Though some challenge whether dark matter even exists, Natarajan is persuaded that it does because of her research on “the heaviest objects in the universe“ — galaxy clusters of more than 1,000 galaxies. First of all, the rotation of stars within galaxies does not look Keplerian — the outermost stars move far too quickly, as discovered in the 1970s. Their rapid rate of motion only makes sense if there is a vast “halo” of dark matter enclosing each galaxy.

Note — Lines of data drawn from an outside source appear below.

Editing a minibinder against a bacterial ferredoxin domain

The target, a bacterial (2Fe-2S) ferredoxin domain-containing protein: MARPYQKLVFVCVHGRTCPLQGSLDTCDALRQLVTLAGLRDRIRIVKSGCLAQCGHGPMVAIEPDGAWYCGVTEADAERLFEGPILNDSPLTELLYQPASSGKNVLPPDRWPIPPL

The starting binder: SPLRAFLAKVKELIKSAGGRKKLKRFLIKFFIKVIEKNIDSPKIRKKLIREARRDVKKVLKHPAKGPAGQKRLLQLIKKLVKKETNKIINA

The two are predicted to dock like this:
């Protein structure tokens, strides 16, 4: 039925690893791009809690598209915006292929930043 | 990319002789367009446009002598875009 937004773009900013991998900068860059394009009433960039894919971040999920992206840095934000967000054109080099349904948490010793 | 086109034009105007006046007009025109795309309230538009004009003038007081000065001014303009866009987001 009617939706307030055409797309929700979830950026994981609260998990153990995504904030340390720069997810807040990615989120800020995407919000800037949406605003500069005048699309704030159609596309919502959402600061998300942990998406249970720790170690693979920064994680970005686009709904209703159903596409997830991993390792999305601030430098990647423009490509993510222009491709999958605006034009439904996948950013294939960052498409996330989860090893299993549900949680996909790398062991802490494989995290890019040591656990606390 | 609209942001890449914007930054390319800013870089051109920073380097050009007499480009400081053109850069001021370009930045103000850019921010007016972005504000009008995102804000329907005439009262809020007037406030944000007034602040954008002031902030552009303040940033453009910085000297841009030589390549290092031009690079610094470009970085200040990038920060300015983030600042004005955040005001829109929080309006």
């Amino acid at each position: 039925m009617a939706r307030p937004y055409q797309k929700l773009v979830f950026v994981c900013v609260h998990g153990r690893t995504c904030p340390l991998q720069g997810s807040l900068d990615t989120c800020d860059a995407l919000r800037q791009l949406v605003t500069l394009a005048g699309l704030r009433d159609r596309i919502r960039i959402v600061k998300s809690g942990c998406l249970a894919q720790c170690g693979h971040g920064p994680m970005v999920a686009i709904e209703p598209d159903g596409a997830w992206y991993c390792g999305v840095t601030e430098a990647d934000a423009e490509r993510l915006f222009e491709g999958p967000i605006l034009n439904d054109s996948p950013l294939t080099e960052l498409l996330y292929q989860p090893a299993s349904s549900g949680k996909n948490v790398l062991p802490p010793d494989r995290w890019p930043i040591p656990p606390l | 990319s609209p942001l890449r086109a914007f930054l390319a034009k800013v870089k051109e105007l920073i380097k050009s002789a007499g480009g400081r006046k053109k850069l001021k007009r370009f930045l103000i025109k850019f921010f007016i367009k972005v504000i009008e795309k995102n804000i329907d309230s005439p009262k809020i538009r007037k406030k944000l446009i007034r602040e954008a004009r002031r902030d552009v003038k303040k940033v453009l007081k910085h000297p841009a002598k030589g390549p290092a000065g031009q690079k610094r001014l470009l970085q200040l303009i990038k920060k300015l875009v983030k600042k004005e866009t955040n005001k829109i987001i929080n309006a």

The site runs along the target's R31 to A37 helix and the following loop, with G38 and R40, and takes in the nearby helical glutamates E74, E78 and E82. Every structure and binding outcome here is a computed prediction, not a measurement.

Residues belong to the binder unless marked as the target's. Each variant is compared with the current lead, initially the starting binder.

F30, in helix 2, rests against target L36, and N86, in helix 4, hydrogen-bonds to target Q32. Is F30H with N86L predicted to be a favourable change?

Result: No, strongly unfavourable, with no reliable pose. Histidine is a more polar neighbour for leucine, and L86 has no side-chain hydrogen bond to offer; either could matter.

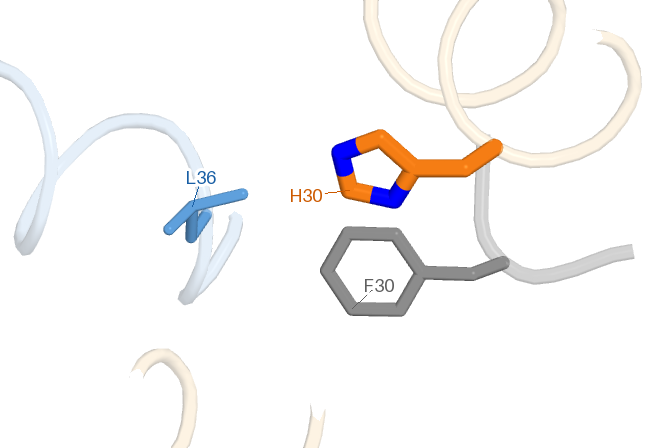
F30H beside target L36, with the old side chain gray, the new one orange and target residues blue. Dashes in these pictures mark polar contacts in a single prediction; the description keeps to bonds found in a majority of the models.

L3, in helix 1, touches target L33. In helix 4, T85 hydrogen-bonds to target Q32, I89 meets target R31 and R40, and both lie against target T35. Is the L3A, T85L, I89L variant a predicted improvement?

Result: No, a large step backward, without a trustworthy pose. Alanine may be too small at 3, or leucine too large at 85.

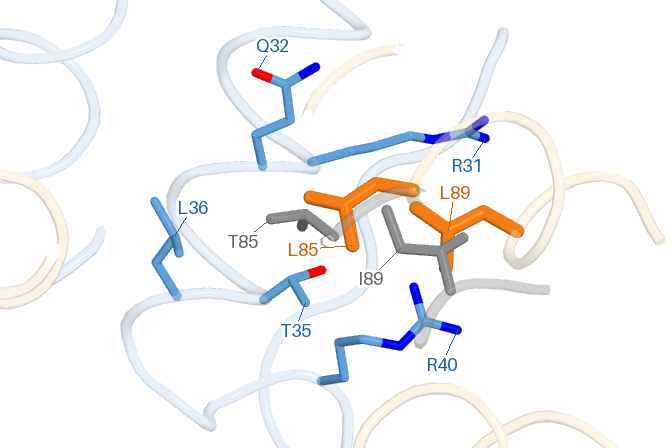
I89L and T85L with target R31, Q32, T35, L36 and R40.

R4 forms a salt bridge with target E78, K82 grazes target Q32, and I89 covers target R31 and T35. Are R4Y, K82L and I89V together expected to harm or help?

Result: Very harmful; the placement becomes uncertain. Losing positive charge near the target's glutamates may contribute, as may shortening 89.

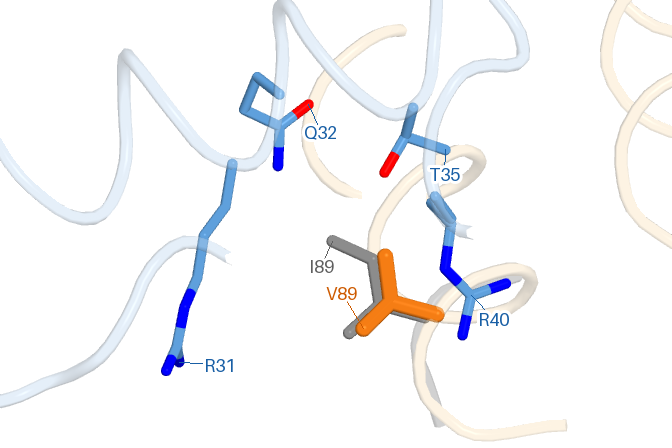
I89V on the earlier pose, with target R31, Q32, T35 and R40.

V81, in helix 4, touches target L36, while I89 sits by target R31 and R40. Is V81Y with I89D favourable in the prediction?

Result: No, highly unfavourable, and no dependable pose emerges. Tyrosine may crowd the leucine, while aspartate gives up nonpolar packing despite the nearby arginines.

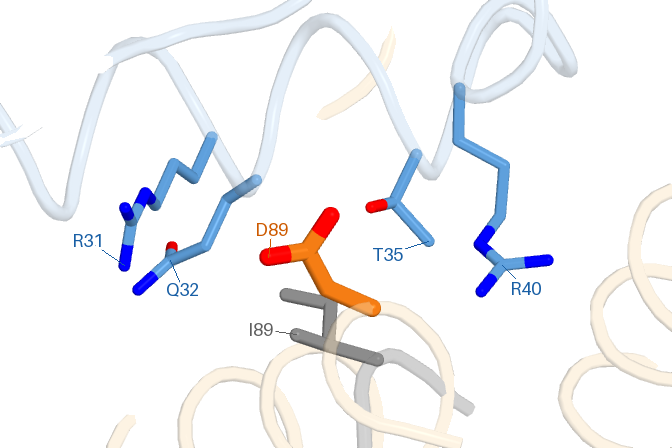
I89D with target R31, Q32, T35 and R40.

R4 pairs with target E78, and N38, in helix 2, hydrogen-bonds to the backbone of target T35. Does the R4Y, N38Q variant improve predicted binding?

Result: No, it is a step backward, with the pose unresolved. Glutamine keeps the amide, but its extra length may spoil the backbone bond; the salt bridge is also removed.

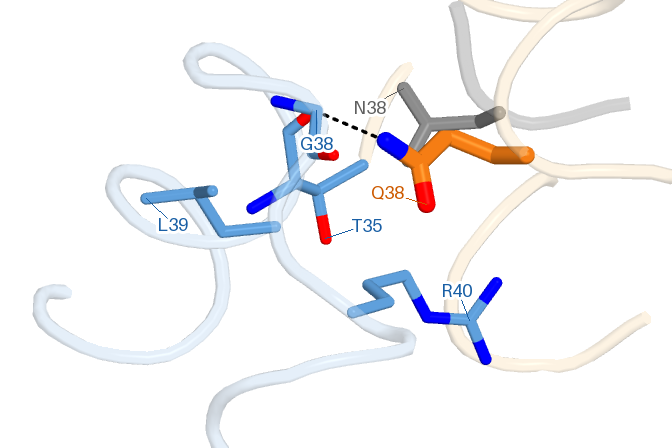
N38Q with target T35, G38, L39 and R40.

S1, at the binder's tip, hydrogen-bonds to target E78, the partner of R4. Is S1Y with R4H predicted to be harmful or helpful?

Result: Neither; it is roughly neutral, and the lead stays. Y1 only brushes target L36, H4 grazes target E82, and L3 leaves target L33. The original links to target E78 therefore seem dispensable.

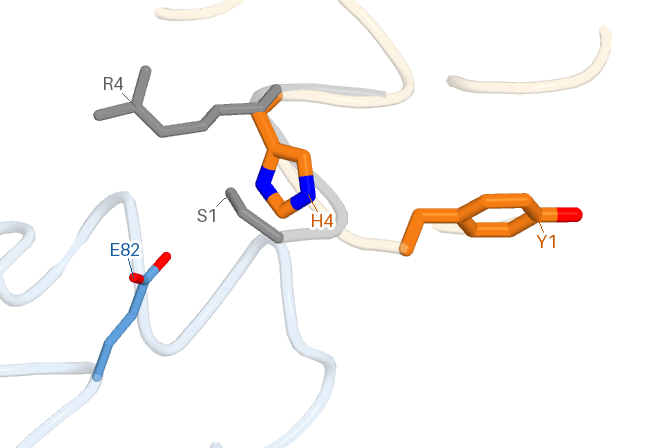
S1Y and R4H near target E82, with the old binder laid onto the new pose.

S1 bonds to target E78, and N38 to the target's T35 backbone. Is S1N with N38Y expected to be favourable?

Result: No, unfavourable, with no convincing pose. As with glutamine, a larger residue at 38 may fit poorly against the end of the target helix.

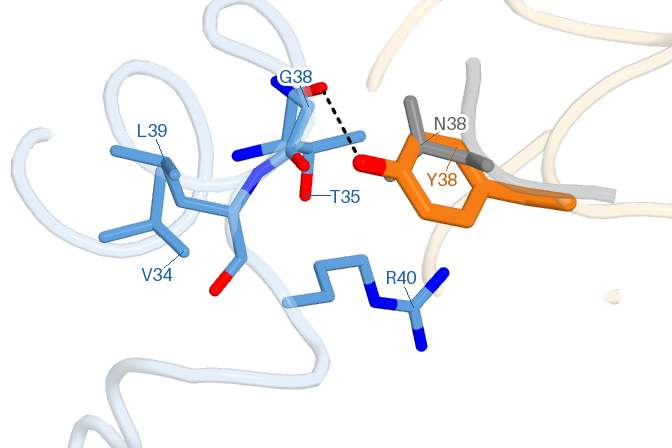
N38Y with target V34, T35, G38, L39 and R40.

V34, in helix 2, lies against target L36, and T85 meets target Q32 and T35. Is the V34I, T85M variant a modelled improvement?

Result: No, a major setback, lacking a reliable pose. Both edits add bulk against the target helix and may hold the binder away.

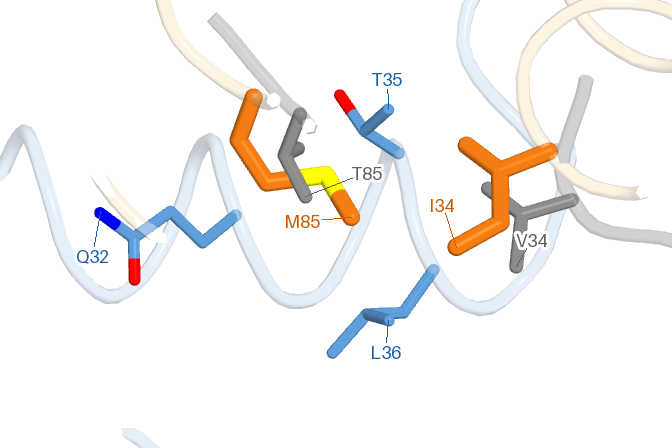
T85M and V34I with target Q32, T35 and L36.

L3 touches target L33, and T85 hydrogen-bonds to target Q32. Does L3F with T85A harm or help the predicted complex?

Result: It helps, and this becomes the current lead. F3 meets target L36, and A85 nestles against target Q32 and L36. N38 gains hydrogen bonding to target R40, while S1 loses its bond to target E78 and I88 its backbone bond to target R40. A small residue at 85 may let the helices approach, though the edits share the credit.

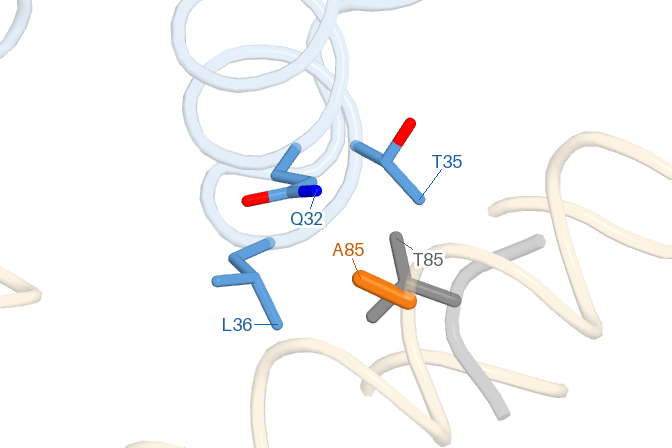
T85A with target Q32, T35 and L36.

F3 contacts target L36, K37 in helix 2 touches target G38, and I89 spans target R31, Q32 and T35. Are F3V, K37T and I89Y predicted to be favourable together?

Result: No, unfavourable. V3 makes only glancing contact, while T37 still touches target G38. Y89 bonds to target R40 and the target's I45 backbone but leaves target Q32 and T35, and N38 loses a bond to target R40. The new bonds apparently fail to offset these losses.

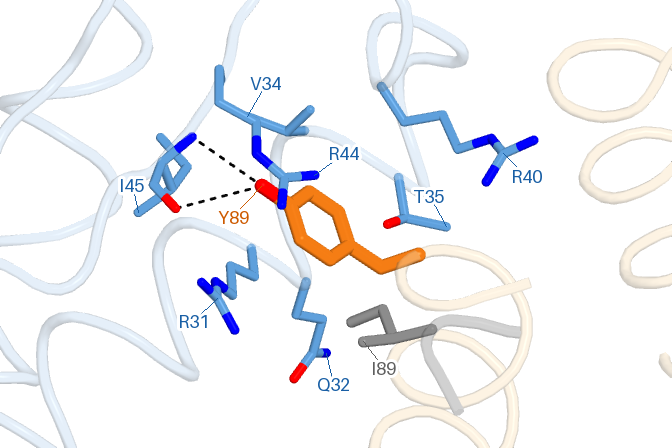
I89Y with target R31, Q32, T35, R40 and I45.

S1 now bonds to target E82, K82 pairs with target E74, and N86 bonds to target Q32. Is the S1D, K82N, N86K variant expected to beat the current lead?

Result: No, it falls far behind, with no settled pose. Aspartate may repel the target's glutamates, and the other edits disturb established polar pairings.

And galaxy clusters have so much mass (90 percent of it dark) that their gravitation bends light, “lenses” it. A galaxy perfectly aligned on the far side of a galaxy cluster appears to us — via the Hubble Space Telescope — as a set of multiple arc-shaped (distorted) galaxy images. Studying the precise geometry of those images can reveal some of the nature of dark matter, such as that it appears to be “clumpy.” With the next generation of space telescopes — the James Webb Space Telescope that comes online in 2018 and the Wide-Field Infrared Survey Telescope a few years afterward — much more will be learned. There are also instruments on Earth trying to detect dark-matter particles directly, so far without success.

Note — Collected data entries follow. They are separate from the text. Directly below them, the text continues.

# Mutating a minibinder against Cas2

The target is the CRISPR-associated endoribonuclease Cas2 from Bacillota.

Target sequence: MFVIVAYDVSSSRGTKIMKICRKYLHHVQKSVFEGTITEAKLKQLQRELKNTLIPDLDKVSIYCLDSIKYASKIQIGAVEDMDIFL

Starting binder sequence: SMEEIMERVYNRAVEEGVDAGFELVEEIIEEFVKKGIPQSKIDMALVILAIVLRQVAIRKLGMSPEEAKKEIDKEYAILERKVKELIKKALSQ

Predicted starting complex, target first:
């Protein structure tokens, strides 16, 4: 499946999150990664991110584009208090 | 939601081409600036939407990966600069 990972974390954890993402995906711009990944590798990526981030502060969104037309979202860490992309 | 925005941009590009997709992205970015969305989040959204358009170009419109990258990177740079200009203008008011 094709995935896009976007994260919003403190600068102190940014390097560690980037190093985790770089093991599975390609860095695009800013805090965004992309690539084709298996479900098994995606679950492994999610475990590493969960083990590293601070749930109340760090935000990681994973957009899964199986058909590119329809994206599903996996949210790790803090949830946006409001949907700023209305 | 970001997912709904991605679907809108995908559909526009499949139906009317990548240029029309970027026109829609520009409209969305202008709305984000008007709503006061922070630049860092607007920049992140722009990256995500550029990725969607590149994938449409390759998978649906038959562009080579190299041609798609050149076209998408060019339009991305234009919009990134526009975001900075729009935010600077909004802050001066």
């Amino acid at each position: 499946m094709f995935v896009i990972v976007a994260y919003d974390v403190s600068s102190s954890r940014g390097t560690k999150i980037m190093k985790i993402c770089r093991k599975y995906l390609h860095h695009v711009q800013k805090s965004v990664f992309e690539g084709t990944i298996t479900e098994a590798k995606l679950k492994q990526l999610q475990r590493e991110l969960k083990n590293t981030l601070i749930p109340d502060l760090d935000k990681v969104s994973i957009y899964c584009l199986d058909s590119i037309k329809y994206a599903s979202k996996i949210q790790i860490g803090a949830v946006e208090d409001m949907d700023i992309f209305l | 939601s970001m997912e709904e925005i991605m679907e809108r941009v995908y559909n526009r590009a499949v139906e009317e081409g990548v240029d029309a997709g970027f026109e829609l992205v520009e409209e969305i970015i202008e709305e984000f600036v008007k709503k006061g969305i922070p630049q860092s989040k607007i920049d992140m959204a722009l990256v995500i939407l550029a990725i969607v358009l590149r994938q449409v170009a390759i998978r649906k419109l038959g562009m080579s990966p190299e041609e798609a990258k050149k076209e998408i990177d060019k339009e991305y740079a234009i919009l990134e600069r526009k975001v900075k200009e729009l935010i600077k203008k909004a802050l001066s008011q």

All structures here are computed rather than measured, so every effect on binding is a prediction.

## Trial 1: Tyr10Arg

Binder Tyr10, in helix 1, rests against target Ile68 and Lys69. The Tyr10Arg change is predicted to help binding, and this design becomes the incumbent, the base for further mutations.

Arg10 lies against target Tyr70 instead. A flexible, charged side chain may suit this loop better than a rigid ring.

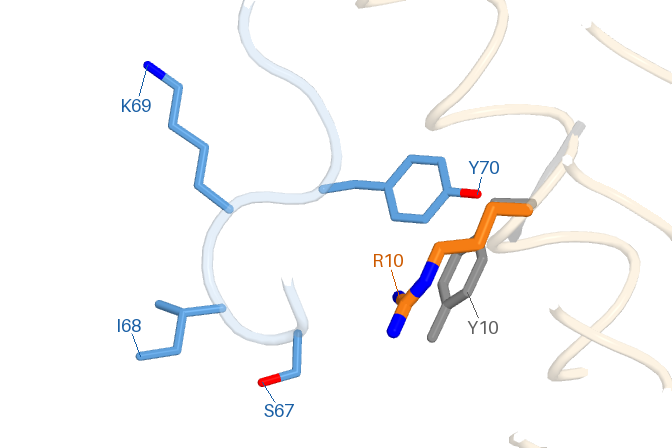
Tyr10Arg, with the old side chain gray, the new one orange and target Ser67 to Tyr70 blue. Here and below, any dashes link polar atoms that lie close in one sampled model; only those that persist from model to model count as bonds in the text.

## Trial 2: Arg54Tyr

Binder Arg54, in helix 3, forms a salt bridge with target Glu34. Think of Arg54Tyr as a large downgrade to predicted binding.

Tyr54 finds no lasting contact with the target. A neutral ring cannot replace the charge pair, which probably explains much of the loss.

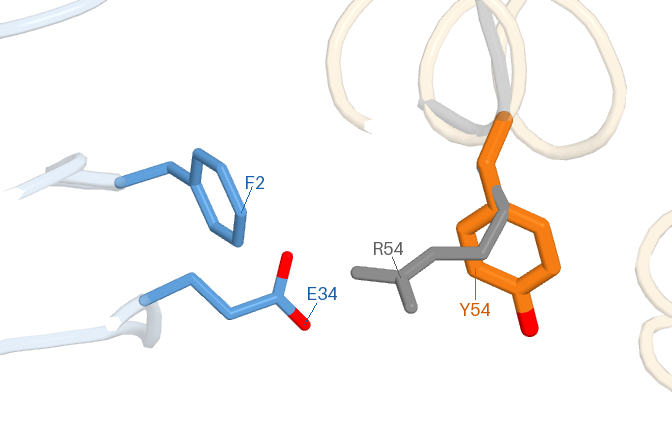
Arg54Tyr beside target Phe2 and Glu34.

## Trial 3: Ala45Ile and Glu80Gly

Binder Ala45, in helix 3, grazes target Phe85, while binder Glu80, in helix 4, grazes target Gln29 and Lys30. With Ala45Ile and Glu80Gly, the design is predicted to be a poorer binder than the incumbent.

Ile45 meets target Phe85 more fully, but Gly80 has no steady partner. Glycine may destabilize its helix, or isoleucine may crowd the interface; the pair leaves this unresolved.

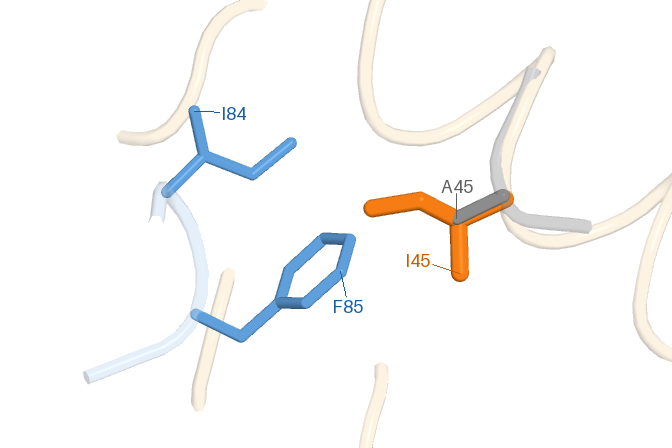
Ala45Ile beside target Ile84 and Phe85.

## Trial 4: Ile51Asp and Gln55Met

As for dark energy — the accelerating expansion of the universe — its shocking discovery came from two independent teams in 1998–99. Dark energy is now understood to constitute 72 percent of the entire contents of the universe. (Of the remainder, dark matter is 23 percent, and atoms — the part that we know — makes up just 4.6 percent.) When the universe was 380,000 years old (13.7 billion years ago), there was no dark energy. But now “the universe is expanding at a pretty fast clip.” Natarajan hopes to use galaxy-cluster lensing as a tool “to trace the geometry of space-time which encodes dark energy.”

These days, she said, data is coming in from the universe faster than theory can keep up with it.” We are in a golden age of cosmology.”